** Exercise directions **
Return all lines of the data in which the string "loop" occurs.

*** Opening of Data for review ***

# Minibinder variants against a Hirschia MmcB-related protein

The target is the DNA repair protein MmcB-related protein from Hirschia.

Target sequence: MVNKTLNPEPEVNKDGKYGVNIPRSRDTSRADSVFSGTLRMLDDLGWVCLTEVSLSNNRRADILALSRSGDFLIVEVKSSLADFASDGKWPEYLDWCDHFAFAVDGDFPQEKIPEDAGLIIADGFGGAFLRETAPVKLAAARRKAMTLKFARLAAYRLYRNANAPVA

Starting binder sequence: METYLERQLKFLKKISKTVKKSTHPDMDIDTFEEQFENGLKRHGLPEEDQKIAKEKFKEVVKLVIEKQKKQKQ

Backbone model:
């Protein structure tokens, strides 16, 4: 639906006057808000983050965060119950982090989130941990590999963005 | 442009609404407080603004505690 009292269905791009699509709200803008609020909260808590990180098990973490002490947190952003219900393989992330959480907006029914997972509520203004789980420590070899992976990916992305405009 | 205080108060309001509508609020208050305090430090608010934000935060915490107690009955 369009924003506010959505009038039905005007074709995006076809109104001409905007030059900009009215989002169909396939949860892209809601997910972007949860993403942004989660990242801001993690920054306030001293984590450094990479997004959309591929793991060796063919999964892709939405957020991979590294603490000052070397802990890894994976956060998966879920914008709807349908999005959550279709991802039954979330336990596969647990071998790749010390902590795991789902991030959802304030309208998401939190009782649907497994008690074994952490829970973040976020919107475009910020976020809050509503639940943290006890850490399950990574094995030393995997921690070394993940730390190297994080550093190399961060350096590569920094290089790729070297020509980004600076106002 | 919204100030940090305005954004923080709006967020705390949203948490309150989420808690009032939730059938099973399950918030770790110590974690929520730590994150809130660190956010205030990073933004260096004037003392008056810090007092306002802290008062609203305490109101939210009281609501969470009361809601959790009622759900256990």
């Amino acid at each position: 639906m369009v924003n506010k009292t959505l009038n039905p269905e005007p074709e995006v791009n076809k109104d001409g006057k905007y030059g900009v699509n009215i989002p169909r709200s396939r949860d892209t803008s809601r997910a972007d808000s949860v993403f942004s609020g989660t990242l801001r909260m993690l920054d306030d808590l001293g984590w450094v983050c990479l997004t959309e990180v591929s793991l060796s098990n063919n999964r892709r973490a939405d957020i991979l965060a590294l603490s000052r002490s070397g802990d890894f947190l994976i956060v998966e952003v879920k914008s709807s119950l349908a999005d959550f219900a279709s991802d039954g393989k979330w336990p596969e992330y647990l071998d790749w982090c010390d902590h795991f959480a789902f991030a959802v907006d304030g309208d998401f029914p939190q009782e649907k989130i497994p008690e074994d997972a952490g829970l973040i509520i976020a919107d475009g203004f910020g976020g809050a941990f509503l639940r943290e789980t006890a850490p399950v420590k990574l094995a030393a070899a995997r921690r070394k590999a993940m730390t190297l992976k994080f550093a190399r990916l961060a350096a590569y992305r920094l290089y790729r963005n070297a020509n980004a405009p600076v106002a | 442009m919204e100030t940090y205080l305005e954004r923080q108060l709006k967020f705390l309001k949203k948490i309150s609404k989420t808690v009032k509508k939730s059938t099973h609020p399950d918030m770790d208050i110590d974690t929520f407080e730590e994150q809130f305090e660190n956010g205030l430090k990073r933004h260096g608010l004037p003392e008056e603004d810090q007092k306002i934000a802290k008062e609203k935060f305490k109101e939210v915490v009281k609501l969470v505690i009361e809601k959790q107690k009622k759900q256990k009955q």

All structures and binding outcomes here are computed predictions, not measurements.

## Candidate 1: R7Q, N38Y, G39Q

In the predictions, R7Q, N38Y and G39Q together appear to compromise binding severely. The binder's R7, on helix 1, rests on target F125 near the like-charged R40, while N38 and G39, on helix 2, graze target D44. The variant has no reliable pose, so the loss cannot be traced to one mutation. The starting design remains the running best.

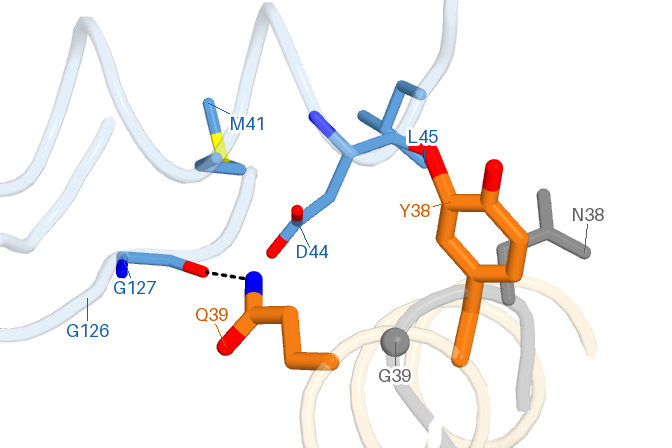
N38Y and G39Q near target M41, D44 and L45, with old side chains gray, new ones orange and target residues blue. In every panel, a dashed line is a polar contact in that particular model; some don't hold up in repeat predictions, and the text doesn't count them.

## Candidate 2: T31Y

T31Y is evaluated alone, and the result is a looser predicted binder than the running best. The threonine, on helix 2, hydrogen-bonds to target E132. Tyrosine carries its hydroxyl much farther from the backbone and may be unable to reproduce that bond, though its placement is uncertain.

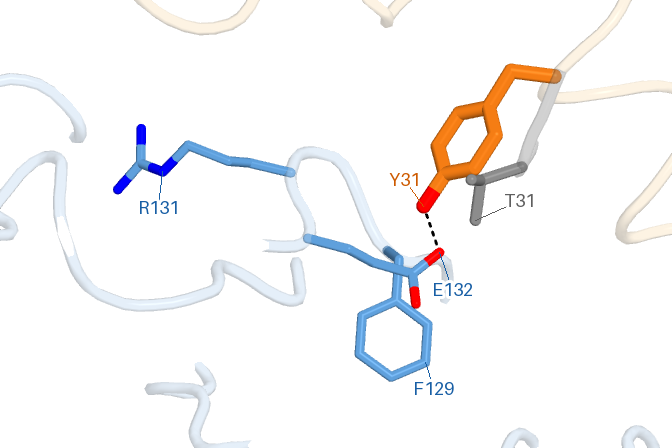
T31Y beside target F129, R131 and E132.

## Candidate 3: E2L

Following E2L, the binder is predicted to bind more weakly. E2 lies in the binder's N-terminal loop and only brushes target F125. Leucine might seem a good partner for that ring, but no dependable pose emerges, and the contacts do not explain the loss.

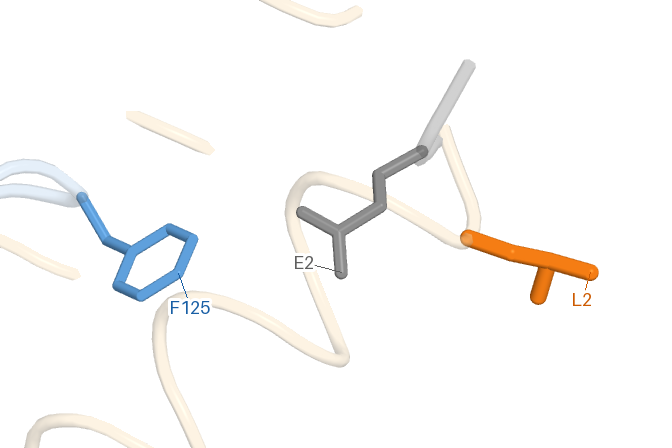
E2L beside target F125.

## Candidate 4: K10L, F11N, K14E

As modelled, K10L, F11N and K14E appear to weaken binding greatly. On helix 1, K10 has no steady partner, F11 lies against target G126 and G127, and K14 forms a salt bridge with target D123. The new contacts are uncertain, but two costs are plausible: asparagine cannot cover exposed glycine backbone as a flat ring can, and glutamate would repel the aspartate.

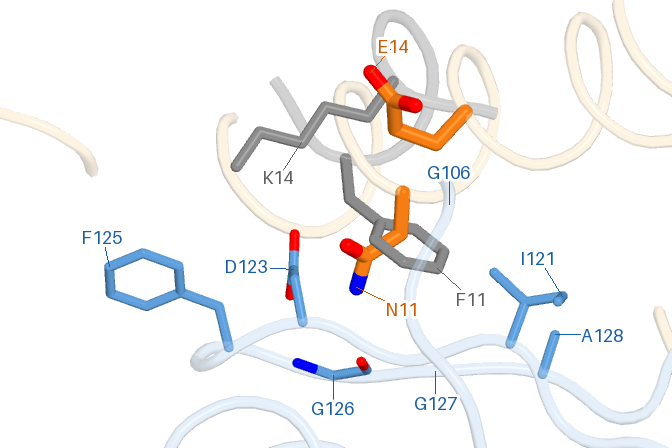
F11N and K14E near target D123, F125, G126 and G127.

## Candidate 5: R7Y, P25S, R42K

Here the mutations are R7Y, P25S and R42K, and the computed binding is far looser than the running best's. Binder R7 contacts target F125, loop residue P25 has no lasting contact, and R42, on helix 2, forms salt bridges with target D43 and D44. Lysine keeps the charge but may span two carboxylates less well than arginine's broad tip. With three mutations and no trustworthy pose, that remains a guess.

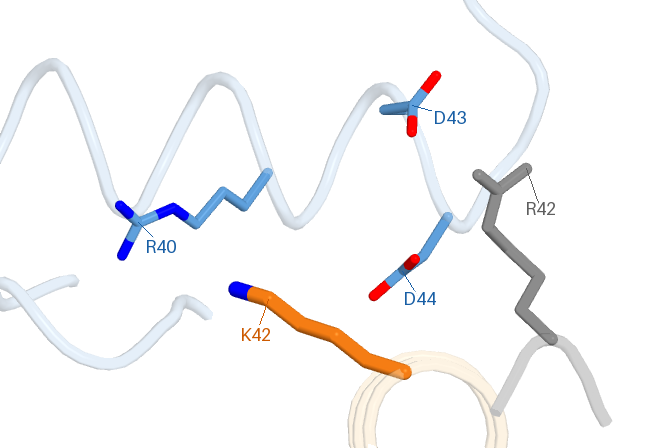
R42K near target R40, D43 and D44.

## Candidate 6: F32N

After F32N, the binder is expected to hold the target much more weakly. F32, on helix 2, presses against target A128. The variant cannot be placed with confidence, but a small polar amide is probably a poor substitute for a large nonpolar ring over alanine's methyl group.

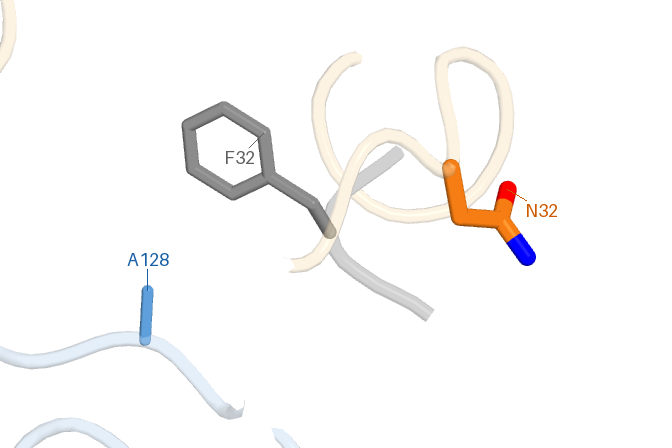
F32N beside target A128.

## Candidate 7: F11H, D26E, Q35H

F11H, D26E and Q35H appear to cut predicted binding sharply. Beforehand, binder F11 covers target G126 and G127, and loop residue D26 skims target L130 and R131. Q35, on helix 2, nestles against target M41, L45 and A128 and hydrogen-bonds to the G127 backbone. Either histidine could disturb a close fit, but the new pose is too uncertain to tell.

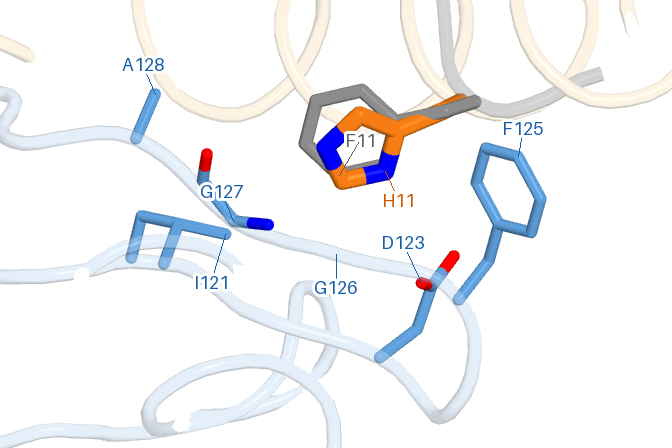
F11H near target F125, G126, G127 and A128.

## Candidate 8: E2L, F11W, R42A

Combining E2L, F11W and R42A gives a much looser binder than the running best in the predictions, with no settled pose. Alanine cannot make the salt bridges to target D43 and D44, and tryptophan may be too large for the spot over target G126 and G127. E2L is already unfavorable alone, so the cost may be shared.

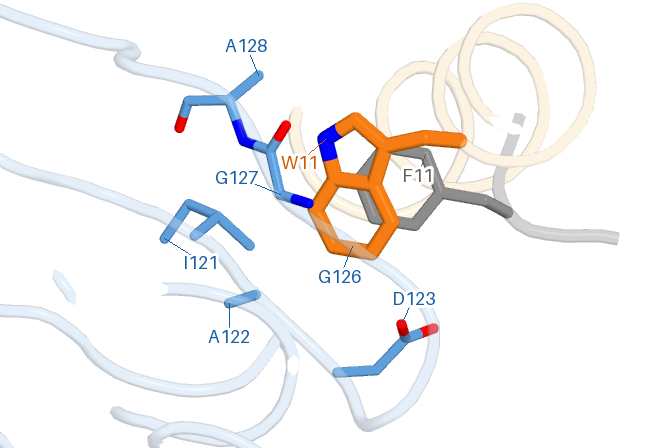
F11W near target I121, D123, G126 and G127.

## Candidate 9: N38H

*** Close of Data for review ***

** Exercise response **
Following E2L, the binder is predicted to bind more weakly. E2 lies in the binder's N-terminal loop and only brushes target F125. Leucine might seem a good partner for that ring, but no dependable pose emerges, and the contacts do not explain the loss.
Here the mutations are R7Y, P25S and R42K, and the computed binding is far looser than the running best's. Binder R7 contacts target F125, loop residue P25 has no lasting contact, and R42, on helix 2, forms salt bridges with target D43 and D44. Lysine keeps the charge but may span two carboxylates less well than arginine's broad tip. With three mutations and no trustworthy pose, that remains a guess.
F11H, D26E and Q35H appear to cut predicted binding sharply. Beforehand, binder F11 covers target G126 and G127, and loop residue D26 skims target L130 and R131. Q35, on helix 2, nestles against target M41, L45 and A128 and hydrogen-bonds to the G127 backbone. Either histidine could disturb a close fit, but the new pose is too uncertain to tell.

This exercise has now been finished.